_Exercise requirements_
Please write out, exactly as given, every line of the entries below up to and including the line with "In silico complex, binder".

_Extracted information_
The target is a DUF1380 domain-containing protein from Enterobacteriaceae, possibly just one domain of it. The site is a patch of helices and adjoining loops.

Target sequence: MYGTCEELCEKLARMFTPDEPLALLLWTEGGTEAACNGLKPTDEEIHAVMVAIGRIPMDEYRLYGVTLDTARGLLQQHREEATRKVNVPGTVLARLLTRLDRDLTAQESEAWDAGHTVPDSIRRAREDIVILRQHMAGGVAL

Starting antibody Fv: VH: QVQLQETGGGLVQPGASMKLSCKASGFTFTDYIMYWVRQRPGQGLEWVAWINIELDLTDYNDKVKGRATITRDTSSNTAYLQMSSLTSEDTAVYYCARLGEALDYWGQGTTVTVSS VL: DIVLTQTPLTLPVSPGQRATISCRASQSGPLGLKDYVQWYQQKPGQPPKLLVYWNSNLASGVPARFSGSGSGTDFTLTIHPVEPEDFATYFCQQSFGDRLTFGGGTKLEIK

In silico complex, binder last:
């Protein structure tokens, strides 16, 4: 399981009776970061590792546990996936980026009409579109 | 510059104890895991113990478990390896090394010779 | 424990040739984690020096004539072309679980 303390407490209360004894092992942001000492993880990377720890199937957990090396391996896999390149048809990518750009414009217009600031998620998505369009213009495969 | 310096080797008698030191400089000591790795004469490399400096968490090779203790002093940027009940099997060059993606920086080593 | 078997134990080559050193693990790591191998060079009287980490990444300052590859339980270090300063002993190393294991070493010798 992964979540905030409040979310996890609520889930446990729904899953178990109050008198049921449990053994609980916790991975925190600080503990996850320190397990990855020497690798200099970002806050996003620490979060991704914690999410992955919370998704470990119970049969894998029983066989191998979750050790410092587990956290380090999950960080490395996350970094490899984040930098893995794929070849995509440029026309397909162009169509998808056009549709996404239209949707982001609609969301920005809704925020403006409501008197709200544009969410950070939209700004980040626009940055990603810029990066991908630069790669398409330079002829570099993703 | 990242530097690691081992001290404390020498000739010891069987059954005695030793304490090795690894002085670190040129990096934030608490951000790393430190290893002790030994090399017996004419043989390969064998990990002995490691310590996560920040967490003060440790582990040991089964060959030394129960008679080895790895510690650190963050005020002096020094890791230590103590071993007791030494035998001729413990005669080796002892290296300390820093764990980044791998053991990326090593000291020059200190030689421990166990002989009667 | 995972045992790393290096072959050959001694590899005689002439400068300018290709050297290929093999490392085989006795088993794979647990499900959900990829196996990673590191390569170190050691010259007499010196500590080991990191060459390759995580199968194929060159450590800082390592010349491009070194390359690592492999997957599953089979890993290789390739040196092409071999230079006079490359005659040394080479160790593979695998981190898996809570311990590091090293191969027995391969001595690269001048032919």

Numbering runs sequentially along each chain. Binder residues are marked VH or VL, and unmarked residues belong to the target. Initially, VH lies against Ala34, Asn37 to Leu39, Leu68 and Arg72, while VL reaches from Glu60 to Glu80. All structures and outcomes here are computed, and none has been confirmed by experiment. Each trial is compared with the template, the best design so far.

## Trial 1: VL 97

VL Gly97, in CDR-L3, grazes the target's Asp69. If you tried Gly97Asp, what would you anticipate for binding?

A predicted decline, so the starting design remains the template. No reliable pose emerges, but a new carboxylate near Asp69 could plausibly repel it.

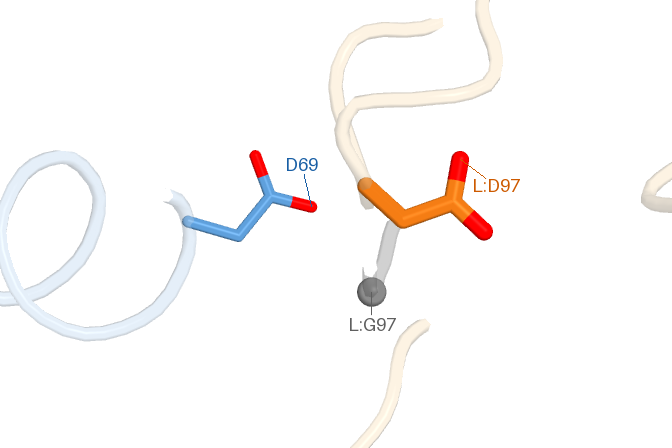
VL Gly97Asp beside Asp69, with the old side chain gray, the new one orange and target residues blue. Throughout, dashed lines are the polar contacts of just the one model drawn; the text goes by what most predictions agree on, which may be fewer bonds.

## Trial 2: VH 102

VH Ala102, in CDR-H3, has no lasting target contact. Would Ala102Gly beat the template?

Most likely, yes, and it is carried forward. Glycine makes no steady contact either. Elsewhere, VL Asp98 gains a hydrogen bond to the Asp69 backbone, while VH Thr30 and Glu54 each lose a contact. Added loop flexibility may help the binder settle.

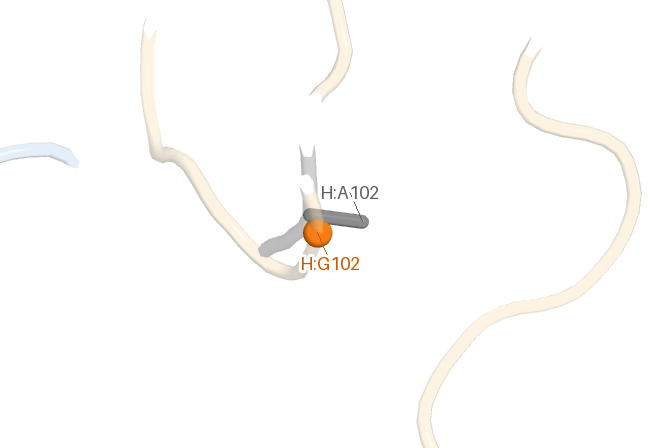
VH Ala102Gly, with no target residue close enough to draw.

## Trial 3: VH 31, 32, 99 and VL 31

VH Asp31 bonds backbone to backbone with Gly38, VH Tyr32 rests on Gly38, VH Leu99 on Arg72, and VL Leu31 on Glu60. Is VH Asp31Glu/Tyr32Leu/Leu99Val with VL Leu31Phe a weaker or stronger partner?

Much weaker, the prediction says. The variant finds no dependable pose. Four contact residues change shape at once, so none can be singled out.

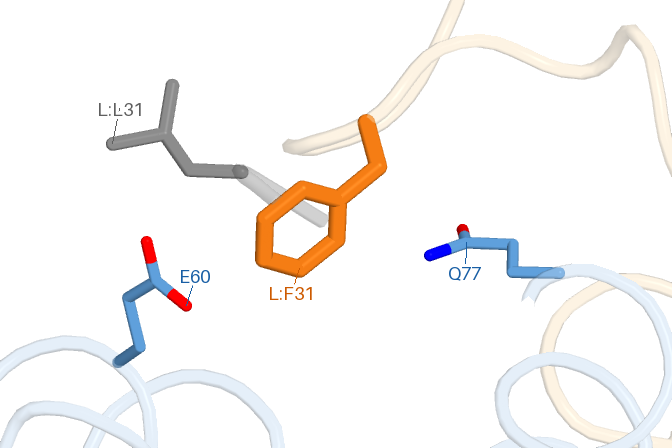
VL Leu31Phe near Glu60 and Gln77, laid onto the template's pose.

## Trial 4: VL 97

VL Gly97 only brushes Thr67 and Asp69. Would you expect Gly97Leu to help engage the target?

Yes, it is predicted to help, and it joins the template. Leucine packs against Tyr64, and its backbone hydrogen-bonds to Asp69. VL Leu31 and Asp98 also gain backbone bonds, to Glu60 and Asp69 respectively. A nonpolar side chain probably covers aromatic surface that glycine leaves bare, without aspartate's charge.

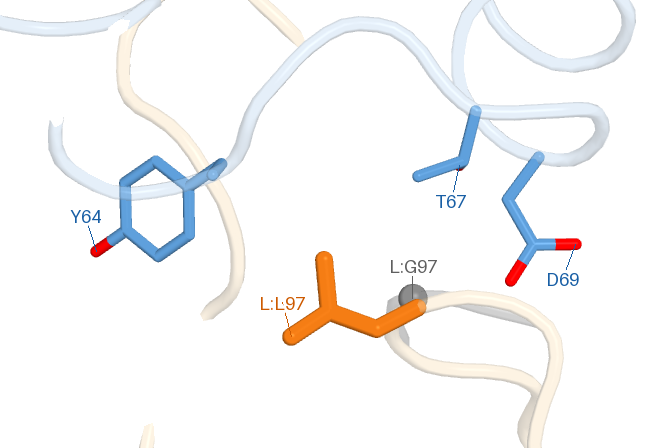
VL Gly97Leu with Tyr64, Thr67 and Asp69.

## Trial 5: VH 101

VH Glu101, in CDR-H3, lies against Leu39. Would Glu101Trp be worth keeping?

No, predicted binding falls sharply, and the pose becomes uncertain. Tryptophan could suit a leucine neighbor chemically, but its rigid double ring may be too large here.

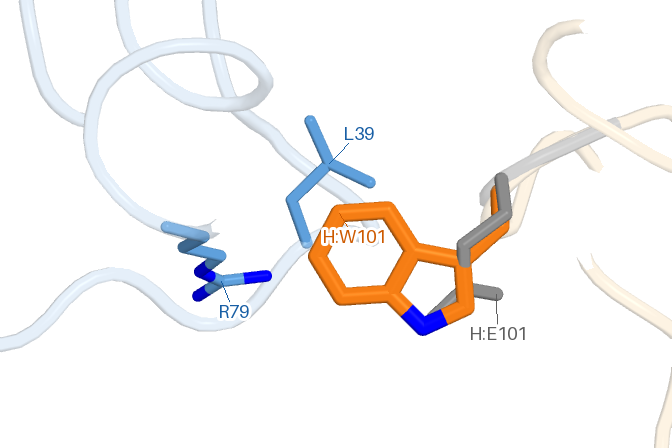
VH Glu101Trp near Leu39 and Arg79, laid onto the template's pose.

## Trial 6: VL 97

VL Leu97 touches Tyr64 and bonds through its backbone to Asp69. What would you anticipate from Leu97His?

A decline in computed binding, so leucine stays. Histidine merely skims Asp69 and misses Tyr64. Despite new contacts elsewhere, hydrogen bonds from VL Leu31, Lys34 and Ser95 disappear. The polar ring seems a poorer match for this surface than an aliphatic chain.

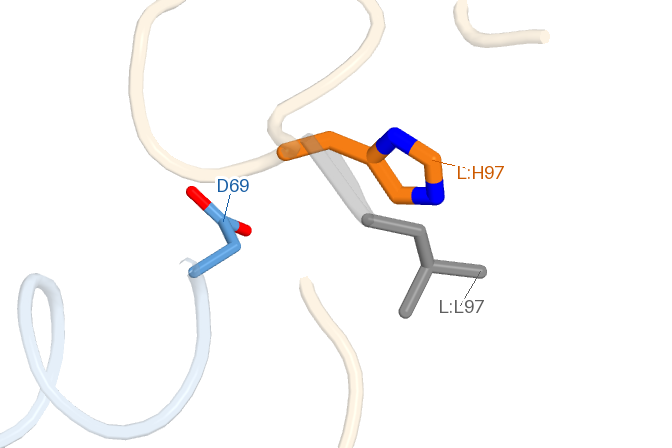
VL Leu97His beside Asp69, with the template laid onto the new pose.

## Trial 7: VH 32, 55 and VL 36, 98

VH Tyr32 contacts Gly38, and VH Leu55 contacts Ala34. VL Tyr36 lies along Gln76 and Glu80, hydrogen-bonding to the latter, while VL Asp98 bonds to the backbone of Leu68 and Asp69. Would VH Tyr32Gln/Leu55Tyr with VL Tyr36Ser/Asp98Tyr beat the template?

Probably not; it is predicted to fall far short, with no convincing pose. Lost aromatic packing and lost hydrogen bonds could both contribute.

_Response for this exercise_
The target is a DUF1380 domain-containing protein from Enterobacteriaceae, possibly just one domain of it. The site is a patch of helices and adjoining loops.

Target sequence: MYGTCEELCEKLARMFTPDEPLALLLWTEGGTEAACNGLKPTDEEIHAVMVAIGRIPMDEYRLYGVTLDTARGLLQQHREEATRKVNVPGTVLARLLTRLDRDLTAQESEAWDAGHTVPDSIRRAREDIVILRQHMAGGVAL

Starting antibody Fv: VH: QVQLQETGGGLVQPGASMKLSCKASGFTFTDYIMYWVRQRPGQGLEWVAWINIELDLTDYNDKVKGRATITRDTSSNTAYLQMSSLTSEDTAVYYCARLGEALDYWGQGTTVTVSS VL: DIVLTQTPLTLPVSPGQRATISCRASQSGPLGLKDYVQWYQQKPGQPPKLLVYWNSNLASGVPARFSGSGSGTDFTLTIHPVEPEDFATYFCQQSFGDRLTFGGGTKLEIK

In silico complex, binder last:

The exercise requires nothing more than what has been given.